Just when you think the D-Backs have it figured out, Friday's 5-4 loss to the Marlins sends fans back to their fingernail chewing. A strong starting pitching effort is wasted by sloppy play in the field (two errors and another that wasn't ruled that way), poor at-bats with runners in scoring position and a bullpen meltdown by Jon Rauch. Yikes, that all sounds pretty familiar. How good would a three-game lead over the Dodgers have looked with 30 to play?
What a performance by U.S. women's basketball, destroying Australia in the gold medal game and continuing their incredible dominance (33 straight wins, four gold medals) in Olympic play. Cappie Pondexter and Diana Taurasi did the Mercury proud. Hopefully, they have something left for the final two weeks of the regular season, and that they had a talk with Penny Taylor while they were in Beijing.
And the new starting quarterback for the San Francisco 49ers is ... J.T. O'Sullivan? No, not J.P. Losman - J.T. O'Sullivan. Exactly how bad is Alex Smith?
If, as expected, he wins the honor this season, Brandon Webb (two) and Randy Johnson (four) will have combined for six National League Cy Young Awards in the 11-year history of the Arizona Diamondbacks. That will tie the Braves and Phillies for the most Cy Young Awards in the Senior Circuit since 1967, when the award was first given out to each league.
Consider that for a moment. Colorado and Florida have been around since 1993 - the Marlins have two titles and the Rockies have been to a World Series - but neither team has a single Cy Young in 30 combined years. And the Cincinnati Reds? None in four-plus decades.
Here's the breakdown at present:
Atlanta (6): Tom Glavine (1991); Greg Maddux (1993-95) and John Smoltz (1996).
Philadelphia (6): Steve Carlton (1972, 77, 80, 82); John Denny (1983) and Steve Bedrosian (1987).
Arizona (5): Randy Johnson (1999-2002); Brandon Webb (2006).
Chicago (4): Ferguson Jenkins (1971); Greg Maddux (1992); Rick Sutcliffe (1984) and Bruce Sutter (1979).
Los Angeles (4): Eric Gagne (2003); Orel Hershiser (1988); Mike Marshall (1974); Fernando Valenzuela (1981)
New York Mets (4): Dwight Gooden (1985) and Tom Seaver (1969, 73, 75).
San Diego (4): Mark Davis (1989); Randy Jones (1976); Jake Peavy (2007) and Gaylord Perry (1978).
St.
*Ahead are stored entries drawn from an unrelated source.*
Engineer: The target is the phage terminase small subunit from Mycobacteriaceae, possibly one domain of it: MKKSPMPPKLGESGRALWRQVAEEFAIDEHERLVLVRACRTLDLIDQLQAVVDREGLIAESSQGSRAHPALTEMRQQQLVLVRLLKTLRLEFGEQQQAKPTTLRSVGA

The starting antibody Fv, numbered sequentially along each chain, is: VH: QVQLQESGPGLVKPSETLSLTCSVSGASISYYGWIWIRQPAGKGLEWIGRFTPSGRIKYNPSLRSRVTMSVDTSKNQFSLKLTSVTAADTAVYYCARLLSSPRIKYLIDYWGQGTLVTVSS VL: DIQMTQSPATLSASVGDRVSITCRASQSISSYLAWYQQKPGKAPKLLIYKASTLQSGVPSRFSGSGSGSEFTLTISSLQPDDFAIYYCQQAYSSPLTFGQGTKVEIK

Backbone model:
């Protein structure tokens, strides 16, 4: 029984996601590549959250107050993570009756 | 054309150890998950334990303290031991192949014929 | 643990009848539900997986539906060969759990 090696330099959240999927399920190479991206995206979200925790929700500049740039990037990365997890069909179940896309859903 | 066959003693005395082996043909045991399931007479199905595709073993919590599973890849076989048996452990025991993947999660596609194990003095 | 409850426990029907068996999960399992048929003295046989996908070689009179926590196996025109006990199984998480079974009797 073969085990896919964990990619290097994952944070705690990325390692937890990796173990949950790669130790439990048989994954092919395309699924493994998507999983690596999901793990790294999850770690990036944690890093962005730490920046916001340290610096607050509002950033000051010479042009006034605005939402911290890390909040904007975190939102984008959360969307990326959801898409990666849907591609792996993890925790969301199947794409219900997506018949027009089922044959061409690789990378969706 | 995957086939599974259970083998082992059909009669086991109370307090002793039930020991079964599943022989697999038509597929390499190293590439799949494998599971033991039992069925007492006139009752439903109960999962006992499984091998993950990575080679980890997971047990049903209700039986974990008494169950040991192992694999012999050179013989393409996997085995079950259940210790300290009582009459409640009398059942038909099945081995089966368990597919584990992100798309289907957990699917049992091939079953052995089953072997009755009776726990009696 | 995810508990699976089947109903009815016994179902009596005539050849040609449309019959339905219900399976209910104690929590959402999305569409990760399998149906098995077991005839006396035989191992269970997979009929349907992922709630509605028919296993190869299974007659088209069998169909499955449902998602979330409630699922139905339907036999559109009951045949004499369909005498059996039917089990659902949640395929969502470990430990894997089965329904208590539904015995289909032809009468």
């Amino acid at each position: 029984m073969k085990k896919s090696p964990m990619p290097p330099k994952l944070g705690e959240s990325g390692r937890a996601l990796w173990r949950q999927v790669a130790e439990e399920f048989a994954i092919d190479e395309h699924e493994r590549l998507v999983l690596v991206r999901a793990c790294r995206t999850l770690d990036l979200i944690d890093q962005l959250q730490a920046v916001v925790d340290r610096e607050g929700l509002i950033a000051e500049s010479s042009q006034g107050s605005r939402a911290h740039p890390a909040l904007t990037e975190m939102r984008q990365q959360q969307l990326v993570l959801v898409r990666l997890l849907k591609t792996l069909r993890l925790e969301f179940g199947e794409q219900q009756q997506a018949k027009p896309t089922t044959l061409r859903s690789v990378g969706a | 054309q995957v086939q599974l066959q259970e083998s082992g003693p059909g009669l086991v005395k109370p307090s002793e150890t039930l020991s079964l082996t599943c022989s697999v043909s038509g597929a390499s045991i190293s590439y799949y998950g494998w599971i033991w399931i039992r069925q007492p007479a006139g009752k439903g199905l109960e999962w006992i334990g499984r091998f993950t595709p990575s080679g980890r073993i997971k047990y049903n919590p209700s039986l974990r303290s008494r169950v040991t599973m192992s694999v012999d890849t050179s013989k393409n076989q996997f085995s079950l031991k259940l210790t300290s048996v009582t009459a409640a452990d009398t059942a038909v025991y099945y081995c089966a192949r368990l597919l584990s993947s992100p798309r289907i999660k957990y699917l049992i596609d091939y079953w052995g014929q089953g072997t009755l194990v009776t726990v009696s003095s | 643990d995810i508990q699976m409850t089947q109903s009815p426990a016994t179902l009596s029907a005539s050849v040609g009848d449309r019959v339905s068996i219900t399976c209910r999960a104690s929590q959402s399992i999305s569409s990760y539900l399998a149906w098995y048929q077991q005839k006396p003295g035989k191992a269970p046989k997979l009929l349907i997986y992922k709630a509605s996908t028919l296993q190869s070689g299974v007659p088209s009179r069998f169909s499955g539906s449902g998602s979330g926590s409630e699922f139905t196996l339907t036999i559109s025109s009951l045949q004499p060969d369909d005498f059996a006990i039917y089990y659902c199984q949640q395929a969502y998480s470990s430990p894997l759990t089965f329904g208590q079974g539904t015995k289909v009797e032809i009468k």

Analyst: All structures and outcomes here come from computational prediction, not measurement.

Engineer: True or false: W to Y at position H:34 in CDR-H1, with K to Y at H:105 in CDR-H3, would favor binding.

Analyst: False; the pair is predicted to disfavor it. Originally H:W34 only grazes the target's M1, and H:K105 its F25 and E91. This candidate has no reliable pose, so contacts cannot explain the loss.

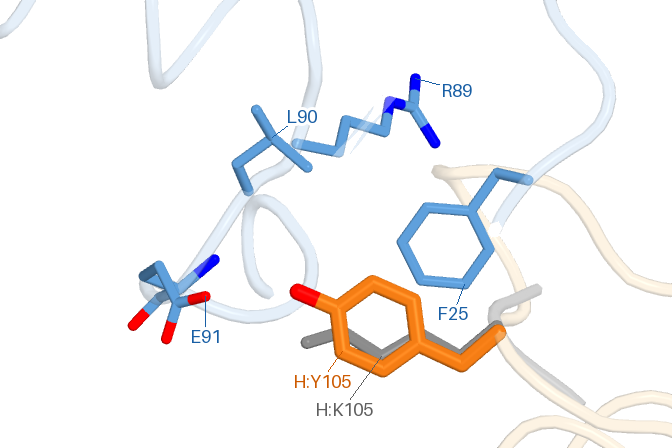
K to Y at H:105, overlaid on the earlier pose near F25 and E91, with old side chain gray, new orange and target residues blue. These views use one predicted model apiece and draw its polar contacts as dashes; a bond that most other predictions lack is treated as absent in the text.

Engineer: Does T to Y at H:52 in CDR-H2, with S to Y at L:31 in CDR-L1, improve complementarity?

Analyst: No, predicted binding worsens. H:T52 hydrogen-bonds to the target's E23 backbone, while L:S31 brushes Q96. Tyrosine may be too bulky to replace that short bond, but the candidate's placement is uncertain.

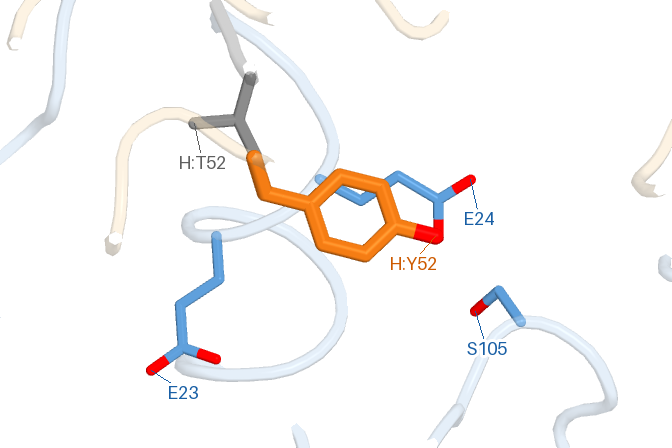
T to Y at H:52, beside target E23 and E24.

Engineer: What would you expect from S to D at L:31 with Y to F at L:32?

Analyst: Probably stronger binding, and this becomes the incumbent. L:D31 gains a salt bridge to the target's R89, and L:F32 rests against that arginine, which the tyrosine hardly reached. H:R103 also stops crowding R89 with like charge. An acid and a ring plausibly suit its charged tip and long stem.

Louis (3): Chris Carpenter (2005) and Bob Gibson (1968, 70).
Houston (2): Roger Clemens (2004) and Mike Scott (1986).
Montreal (1): Pedro Martinez (1997).
Pittsburgh (1): Doug Drabek (1990).
San Francisco (1): Mike McCormick (1967).
Teams without an NL Cy Young Winner: Cincinnati; Colorado; Florida and Milwaukee (since moving in 1998).